Data extracted from a collection
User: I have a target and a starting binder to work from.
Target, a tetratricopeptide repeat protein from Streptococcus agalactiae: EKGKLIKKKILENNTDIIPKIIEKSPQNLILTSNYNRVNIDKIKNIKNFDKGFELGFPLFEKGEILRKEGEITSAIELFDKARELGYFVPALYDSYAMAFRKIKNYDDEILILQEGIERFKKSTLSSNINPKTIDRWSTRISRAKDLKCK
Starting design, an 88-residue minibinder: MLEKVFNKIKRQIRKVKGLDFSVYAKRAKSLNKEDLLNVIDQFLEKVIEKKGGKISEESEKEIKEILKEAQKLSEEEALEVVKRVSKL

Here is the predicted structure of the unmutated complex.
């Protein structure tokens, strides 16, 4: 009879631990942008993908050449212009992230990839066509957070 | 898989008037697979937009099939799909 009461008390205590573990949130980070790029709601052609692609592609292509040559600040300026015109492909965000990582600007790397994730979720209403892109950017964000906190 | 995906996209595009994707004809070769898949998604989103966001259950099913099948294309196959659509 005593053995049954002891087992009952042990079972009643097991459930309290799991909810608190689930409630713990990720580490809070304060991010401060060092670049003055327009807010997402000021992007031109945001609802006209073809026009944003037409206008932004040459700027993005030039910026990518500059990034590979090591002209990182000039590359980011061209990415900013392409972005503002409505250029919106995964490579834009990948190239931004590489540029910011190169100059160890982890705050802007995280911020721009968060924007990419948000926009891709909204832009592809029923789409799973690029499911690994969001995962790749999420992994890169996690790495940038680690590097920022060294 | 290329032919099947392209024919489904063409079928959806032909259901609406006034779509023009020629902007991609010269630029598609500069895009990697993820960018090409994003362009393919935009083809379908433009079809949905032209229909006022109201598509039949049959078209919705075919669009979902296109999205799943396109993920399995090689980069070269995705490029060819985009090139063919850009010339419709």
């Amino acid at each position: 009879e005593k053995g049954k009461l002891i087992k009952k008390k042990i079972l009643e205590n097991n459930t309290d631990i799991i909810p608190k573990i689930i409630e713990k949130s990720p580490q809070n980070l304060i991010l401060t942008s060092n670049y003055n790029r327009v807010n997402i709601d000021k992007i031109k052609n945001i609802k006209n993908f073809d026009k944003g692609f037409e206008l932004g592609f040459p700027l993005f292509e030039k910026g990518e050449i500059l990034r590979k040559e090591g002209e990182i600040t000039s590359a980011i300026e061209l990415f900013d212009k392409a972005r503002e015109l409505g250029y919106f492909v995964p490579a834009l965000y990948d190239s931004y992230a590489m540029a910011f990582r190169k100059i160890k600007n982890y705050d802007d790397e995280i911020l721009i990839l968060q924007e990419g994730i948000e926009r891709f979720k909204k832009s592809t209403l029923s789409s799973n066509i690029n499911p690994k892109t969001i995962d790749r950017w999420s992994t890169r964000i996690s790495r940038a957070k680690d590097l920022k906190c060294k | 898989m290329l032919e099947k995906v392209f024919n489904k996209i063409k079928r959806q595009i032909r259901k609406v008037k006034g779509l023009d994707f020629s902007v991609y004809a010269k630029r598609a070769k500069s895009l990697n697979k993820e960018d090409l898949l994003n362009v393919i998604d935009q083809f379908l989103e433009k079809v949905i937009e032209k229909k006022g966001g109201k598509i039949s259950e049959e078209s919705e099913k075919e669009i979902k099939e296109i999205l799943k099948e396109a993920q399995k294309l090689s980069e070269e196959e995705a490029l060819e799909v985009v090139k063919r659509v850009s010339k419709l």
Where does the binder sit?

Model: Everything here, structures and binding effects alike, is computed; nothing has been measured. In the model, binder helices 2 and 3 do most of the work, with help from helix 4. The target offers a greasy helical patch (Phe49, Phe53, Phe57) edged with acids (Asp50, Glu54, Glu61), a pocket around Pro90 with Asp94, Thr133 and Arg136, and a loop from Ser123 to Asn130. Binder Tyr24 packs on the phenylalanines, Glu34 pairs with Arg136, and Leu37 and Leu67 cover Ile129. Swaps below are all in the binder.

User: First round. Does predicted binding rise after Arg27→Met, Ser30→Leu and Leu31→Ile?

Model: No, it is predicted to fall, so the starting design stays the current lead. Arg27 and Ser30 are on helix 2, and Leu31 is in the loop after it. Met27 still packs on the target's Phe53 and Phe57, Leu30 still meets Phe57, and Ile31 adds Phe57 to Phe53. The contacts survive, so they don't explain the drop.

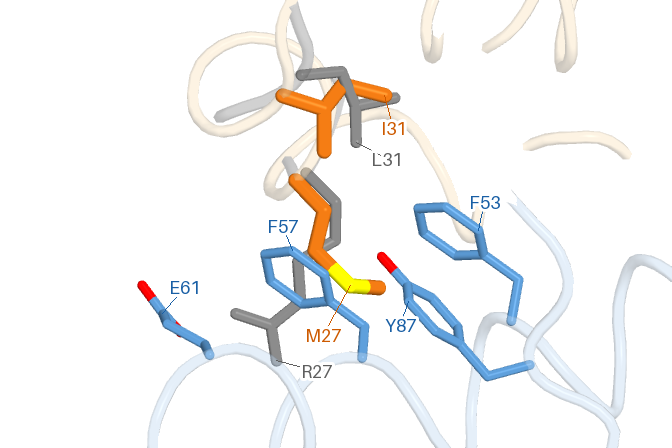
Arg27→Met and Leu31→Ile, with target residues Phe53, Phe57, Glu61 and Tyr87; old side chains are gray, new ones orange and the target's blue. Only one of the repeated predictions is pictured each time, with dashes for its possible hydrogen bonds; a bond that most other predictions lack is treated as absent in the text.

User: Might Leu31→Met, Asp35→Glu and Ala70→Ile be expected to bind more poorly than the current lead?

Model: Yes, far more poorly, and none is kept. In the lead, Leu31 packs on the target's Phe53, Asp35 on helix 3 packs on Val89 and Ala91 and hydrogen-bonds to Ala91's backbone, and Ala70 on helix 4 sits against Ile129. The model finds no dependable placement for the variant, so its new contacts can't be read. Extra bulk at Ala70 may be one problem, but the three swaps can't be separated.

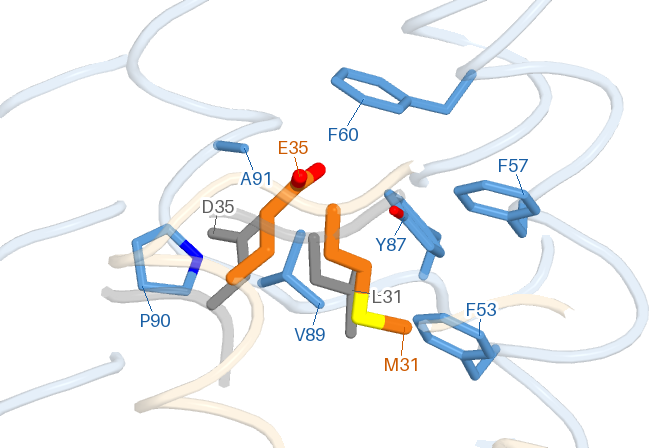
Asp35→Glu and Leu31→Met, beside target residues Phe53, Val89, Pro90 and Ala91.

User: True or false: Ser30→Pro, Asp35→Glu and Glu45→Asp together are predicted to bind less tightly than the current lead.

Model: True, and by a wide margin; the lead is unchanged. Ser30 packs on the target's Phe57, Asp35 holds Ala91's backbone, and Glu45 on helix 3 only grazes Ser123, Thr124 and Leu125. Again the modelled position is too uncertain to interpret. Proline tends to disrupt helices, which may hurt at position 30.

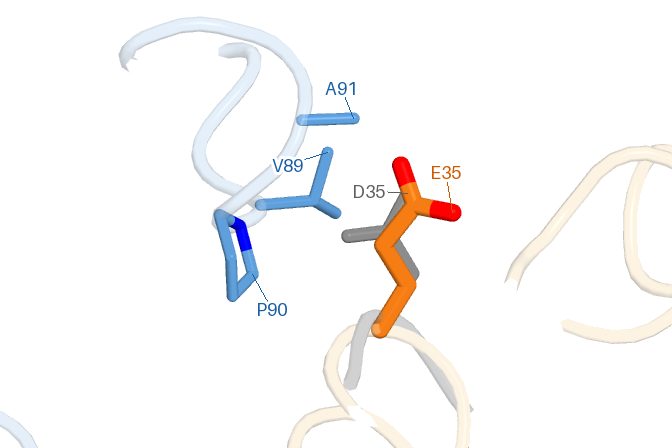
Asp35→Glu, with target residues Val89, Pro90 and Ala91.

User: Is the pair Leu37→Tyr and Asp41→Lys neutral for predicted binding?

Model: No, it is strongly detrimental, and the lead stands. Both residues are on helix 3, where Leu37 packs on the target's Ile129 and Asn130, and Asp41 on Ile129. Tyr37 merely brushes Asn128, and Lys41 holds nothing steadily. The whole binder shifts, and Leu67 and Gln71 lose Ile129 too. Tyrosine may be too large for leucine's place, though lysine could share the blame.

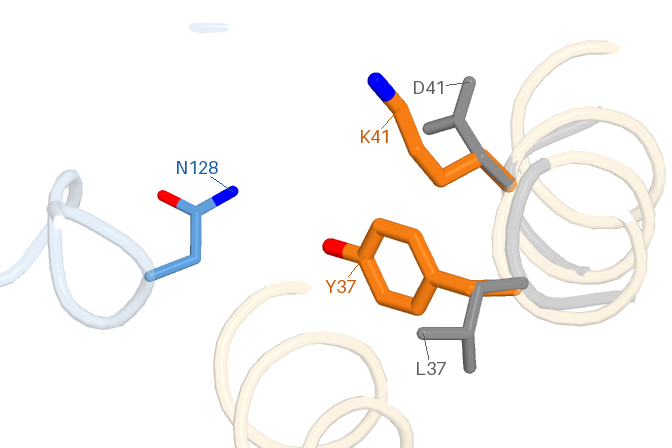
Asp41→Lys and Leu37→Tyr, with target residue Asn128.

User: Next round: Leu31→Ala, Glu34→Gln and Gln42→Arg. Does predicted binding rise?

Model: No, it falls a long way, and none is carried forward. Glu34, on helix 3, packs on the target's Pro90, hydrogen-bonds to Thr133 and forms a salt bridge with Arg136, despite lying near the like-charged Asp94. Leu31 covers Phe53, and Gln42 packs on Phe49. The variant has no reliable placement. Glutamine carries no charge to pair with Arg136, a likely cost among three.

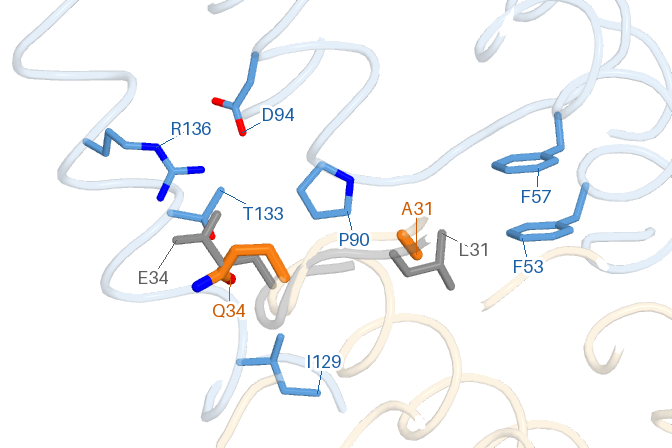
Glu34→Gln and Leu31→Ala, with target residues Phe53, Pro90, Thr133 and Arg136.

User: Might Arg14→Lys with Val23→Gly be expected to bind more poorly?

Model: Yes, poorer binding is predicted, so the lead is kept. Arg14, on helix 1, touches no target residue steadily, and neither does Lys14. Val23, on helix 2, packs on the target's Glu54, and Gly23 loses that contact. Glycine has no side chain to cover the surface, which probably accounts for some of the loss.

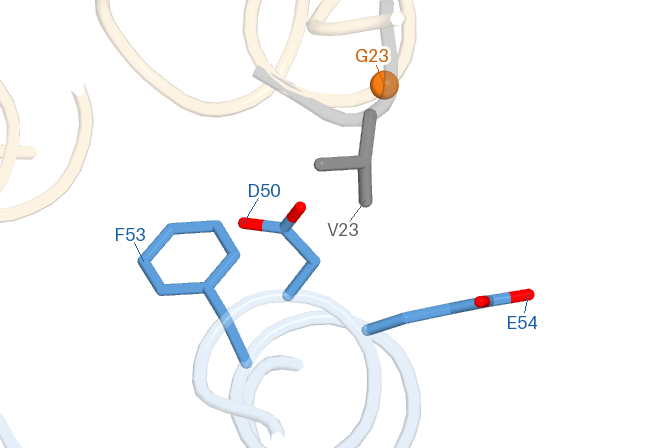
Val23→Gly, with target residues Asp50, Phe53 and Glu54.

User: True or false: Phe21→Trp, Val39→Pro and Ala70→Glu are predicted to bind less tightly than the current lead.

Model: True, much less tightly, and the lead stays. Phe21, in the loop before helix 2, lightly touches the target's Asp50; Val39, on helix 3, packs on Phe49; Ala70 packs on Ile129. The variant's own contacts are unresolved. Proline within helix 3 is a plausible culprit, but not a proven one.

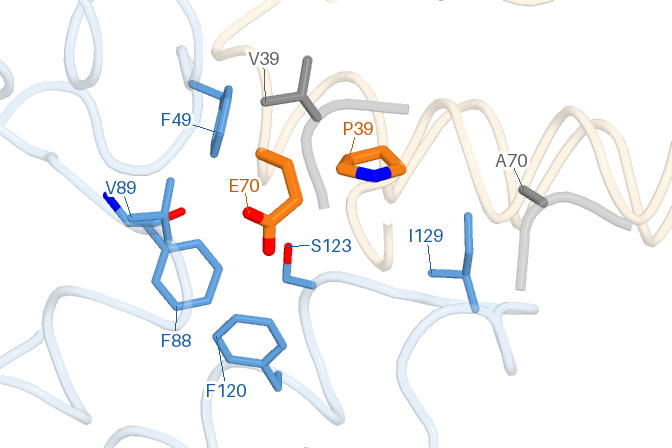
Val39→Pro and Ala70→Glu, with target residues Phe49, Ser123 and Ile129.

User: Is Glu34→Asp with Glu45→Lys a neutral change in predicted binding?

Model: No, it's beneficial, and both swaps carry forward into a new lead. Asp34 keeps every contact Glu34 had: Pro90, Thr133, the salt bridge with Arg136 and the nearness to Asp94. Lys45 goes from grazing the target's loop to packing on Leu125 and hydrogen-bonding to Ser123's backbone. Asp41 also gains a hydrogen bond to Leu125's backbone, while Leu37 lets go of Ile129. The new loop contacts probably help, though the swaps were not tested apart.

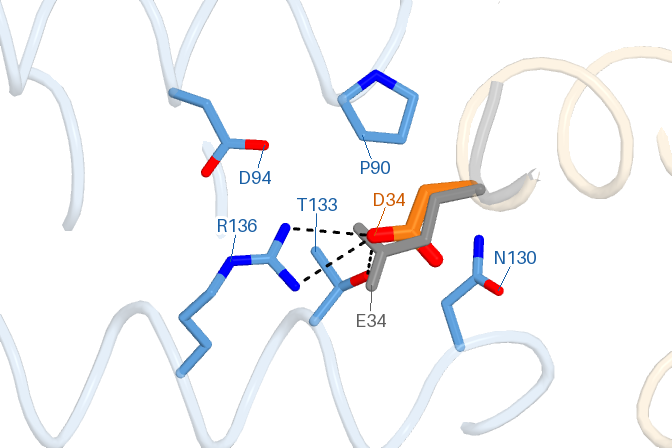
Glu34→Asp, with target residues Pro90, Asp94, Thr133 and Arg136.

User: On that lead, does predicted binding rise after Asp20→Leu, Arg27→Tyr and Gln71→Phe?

**What to do:** Read the entries and pick out all lines that include the word "after".

**Exercise output:**
User: First round. Does predicted binding rise after Arg27→Met, Ser30→Leu and Leu31→Ile?
Model: No, it is predicted to fall, so the starting design stays the current lead. Arg27 and Ser30 are on helix 2, and Leu31 is in the loop after it. Met27 still packs on the target's Phe53 and Phe57, Leu30 still meets Phe57, and Ile31 adds Phe57 to Phe53. The contacts survive, so they don't explain the drop.
User: On that lead, does predicted binding rise after Asp20→Leu, Arg27→Tyr and Gln71→Phe?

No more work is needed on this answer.